Operasi di ladang gas Shah milik Uni Emirat Arab (UEA) dihentikan sementara setelah fasilitas tersebut diserang drone pada Senin (16/3). Ladang gas yang terletak sekitar 180 kilometer barat daya Abu Dhabi itu merupakan salah satu fasilitas gas terbesar di dunia.

SUARAMILENIAL.ID
, JAKARTA
– Operasi di ladang gas Shah milik Uni Emirat Arab (UEA) dihentikan sementara setelah fasilitas tersebut diserang drone pada Senin (16/3). Ladang gas yang terletak sekitar 180 kilometer barat daya Abu Dhabi itu merupakan salah satu fasilitas gas terbesar di dunia.

Otoritas setempat menyatakan kebakaran yang sempat terjadi akibat serangan tersebut telah berhasil dikendalikan. Meski demikian, aktivitas produksi di fasilitas tersebut untuk sementara dihentikan guna memastikan keamanan operasional.

Mengutip laporan Reuters, kantor media pemerintah Abu Dhabi menyebut tidak ada korban luka dalam insiden serangan drone tersebut.

Ladang gas Shah diketahui memiliki peran penting dalam produksi energi UEA. Berdasarkan data dari situs ADNOC dan Energy Institute, fasilitas tersebut mampu memproduksi sekitar 1,28 miliar kaki kubik standar gas per hari, atau sekitar seperlima dari total produksi gas Uni Emirat Arab.

Selain gas, fasilitas ini juga menghasilkan sekitar 4,2 juta ton sulfur per tahun, setara dengan sekitar 5 persen pasokan sulfur global.

Di tengah meningkatnya ketegangan geopolitik di kawasan, produksi minyak harian UEA dilaporkan turut terdampak.
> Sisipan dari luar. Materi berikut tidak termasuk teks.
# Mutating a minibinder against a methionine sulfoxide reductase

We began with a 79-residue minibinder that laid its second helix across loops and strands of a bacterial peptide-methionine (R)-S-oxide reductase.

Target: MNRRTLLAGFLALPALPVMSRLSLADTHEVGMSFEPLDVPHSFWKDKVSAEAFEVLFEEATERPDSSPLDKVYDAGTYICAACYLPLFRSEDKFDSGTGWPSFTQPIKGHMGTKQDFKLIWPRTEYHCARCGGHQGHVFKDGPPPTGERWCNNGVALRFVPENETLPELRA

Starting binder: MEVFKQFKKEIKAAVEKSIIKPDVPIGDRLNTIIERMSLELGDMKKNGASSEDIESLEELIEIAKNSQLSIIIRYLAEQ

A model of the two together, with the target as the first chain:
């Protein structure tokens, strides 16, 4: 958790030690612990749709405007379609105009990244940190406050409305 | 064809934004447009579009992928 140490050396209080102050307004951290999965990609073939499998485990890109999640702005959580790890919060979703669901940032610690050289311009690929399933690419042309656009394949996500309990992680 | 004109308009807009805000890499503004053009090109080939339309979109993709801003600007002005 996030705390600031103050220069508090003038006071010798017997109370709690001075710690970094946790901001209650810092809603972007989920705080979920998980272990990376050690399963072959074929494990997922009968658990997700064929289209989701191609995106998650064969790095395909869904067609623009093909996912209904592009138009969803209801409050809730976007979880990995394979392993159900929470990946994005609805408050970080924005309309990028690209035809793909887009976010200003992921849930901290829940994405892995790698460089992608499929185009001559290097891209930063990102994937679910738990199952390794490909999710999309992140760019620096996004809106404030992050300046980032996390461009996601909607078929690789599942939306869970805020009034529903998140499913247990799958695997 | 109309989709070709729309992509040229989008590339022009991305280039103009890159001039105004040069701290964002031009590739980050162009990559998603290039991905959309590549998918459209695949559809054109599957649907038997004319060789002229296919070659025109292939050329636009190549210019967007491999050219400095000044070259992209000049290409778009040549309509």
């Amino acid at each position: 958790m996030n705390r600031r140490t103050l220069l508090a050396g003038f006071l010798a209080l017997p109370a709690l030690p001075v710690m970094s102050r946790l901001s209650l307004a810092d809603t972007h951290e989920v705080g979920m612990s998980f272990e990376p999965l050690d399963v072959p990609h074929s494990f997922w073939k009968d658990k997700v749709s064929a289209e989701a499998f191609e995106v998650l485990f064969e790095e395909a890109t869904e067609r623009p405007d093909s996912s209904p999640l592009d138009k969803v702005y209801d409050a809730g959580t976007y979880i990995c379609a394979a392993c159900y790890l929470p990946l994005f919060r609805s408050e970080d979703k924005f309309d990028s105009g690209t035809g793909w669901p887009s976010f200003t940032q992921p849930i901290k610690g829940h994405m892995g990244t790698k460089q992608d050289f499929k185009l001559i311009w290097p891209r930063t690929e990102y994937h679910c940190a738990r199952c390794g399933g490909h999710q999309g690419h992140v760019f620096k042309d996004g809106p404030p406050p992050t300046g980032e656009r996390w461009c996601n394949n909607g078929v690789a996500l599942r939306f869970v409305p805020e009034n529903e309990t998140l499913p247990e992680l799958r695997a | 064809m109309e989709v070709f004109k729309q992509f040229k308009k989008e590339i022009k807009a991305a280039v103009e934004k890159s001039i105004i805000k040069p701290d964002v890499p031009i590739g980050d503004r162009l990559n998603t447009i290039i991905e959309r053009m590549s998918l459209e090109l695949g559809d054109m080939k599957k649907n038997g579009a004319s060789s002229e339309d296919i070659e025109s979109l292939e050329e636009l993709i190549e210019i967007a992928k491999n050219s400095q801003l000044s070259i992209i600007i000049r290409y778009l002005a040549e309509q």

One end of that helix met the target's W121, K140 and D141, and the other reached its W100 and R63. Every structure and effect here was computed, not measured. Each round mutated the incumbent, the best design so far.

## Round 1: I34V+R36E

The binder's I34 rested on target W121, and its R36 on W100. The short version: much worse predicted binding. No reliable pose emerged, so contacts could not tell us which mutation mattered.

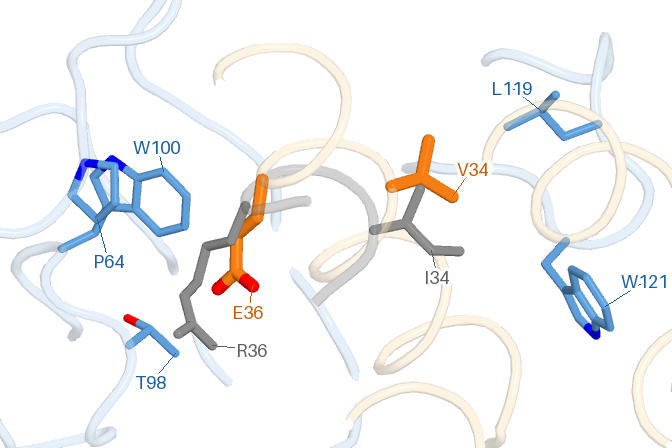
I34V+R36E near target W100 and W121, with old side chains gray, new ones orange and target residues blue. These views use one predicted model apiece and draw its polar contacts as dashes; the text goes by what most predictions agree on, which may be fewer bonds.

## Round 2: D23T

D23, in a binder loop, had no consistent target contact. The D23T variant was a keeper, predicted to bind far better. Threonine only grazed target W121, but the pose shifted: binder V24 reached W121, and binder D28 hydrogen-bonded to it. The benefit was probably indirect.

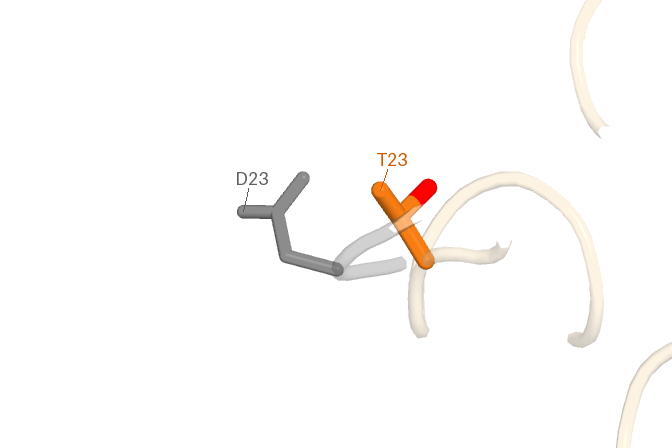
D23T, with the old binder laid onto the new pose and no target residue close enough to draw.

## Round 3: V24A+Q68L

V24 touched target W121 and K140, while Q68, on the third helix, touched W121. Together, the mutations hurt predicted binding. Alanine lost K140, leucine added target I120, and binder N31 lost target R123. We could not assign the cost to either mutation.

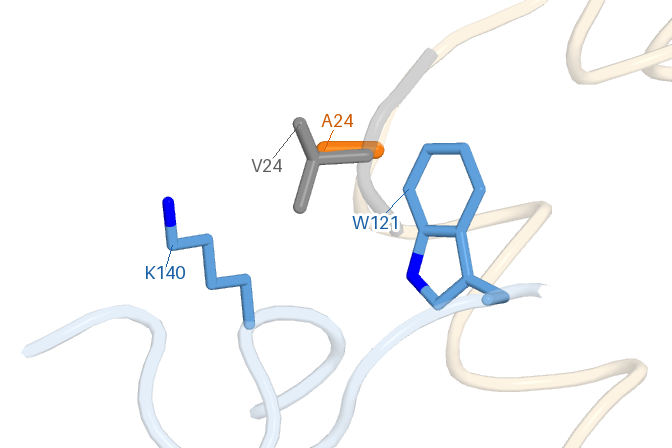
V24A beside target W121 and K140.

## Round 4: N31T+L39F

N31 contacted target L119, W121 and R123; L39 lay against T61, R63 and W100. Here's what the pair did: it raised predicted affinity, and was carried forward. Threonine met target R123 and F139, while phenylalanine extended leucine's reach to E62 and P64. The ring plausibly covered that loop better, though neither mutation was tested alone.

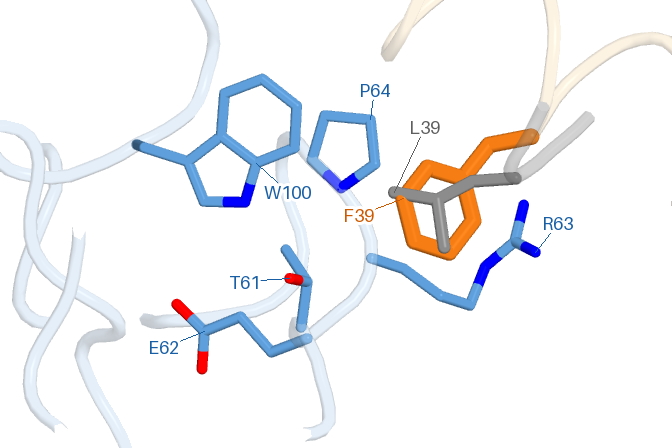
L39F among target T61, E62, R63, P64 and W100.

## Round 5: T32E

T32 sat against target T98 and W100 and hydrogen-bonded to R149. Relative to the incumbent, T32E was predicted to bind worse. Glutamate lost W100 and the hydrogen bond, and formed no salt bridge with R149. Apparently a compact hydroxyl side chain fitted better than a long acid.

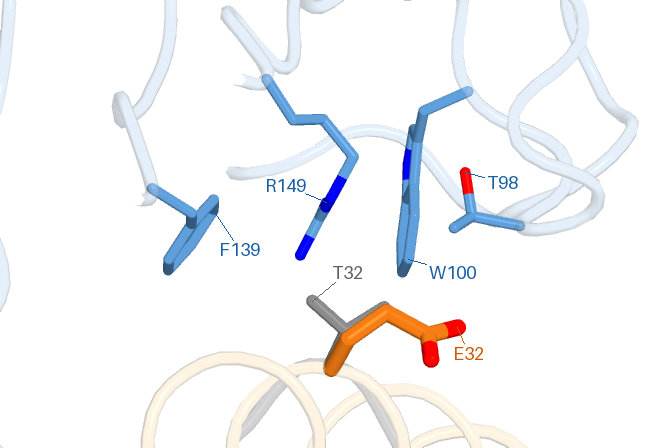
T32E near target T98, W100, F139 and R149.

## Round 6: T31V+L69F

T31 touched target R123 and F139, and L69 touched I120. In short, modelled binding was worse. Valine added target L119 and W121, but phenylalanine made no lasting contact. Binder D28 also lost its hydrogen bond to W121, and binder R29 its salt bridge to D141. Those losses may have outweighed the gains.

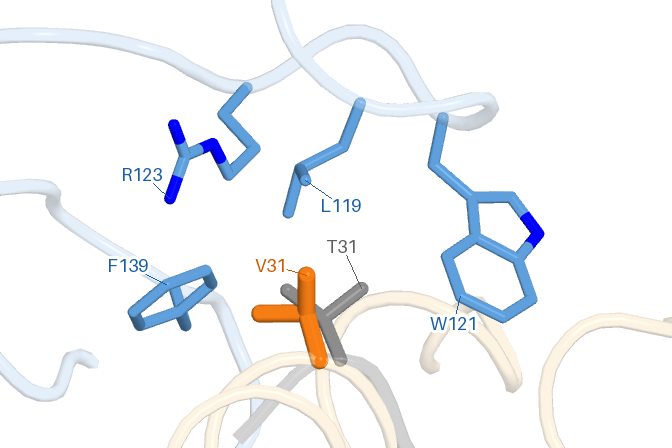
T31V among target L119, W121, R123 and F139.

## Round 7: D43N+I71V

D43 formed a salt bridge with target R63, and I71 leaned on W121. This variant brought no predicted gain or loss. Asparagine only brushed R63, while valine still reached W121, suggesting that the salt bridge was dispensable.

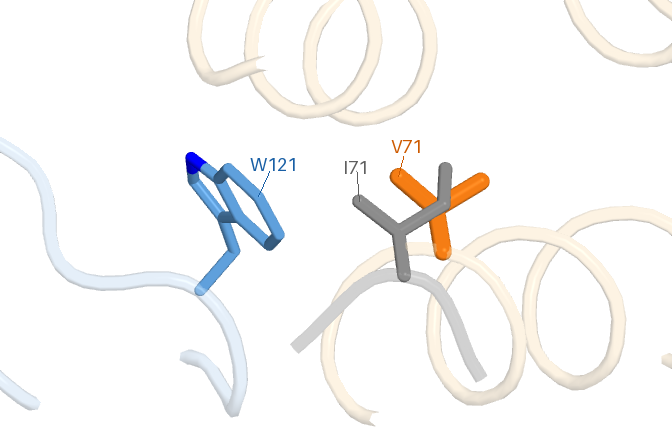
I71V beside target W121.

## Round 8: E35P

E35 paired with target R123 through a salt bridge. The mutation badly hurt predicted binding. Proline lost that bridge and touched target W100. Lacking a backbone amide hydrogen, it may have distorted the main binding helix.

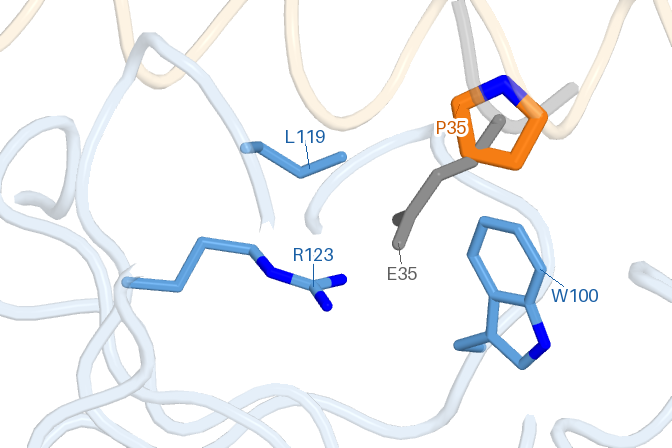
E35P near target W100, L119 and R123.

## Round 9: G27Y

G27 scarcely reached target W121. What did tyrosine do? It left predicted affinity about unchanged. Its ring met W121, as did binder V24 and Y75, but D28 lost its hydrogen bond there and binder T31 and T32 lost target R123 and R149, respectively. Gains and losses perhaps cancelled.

Konflik antara Amerika Serikat dan Israel melawan Iran yang berujung pada penutupan Selat Hormuz membuat produksi minyak negara tersebut turun lebih dari setengahnya.

Dua sumber Reuters menyebut situasi keamanan yang memanas memaksa perusahaan minyak milik negara UEA, ADNOC, melakukan penghentian produksi secara luas di sejumlah fasilitas energi.
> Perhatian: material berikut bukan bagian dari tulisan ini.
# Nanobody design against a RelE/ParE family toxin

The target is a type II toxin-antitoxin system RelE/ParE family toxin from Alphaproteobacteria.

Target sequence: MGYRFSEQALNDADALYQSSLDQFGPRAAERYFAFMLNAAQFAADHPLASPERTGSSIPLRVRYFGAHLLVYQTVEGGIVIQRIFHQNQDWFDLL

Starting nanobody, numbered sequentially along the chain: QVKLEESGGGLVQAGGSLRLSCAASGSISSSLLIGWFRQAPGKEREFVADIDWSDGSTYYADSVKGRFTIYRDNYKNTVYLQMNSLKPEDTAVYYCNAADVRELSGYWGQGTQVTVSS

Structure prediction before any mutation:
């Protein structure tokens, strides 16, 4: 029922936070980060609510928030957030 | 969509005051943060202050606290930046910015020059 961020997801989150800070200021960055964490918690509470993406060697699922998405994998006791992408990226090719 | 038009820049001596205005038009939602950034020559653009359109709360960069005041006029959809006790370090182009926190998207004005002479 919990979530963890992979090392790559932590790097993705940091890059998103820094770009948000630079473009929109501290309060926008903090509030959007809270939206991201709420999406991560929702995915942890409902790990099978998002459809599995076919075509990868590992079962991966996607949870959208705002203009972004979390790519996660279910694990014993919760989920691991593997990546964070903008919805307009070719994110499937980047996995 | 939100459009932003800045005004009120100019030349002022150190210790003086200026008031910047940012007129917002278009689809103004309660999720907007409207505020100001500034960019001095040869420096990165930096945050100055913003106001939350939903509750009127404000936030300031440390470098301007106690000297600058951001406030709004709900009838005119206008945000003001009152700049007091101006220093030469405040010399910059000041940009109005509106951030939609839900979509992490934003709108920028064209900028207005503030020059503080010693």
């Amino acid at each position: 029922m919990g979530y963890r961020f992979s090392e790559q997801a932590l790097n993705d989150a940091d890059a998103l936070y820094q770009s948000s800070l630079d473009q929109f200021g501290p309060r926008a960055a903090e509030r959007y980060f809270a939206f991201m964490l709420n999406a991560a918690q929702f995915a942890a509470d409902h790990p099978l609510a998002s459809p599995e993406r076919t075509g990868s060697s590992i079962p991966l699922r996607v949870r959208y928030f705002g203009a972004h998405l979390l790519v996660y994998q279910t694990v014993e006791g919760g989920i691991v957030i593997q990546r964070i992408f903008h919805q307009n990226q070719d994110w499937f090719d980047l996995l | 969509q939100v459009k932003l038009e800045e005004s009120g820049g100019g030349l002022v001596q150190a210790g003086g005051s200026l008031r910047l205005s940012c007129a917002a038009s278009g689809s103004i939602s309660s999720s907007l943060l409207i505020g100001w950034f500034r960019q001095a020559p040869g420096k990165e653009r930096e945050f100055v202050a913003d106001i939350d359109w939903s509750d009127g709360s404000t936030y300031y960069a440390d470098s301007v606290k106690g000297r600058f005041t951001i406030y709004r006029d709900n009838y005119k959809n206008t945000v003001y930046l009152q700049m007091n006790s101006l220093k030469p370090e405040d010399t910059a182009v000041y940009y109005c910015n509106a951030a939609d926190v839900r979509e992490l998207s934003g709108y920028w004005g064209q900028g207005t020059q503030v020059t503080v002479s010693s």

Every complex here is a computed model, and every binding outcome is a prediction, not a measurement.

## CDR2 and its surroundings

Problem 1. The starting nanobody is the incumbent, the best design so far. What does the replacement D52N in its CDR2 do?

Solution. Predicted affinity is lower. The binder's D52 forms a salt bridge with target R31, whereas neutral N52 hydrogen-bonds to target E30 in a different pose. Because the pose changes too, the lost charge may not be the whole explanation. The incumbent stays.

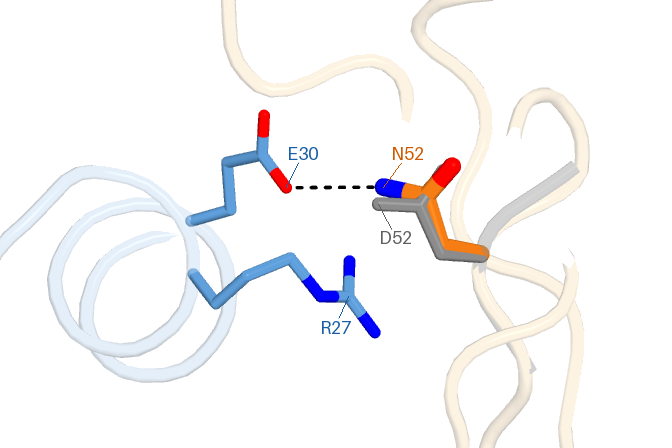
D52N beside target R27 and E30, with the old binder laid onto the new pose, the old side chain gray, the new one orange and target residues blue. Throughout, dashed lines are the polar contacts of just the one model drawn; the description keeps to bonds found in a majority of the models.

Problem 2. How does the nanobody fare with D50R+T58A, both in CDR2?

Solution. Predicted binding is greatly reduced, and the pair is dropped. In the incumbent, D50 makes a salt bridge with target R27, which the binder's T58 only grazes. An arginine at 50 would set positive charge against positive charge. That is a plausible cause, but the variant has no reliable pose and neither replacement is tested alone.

Tidak hanya itu, aktivitas pemuatan minyak di Pelabuhan Fujairah, salah satu terminal ekspor utama UEA, juga sempat dihentikan dua kali dalam beberapa hari terakhir akibat serangan drone terpisah. Namun sebagian kegiatan pemuatan minyak di pelabuhan tersebut kini dilaporkan sudah kembali berjalan.

Insiden ini menambah daftar gangguan terhadap infrastruktur energi di kawasan Timur Tengah yang belakangan semakin sering terjadi di tengah eskalasi konflik regional.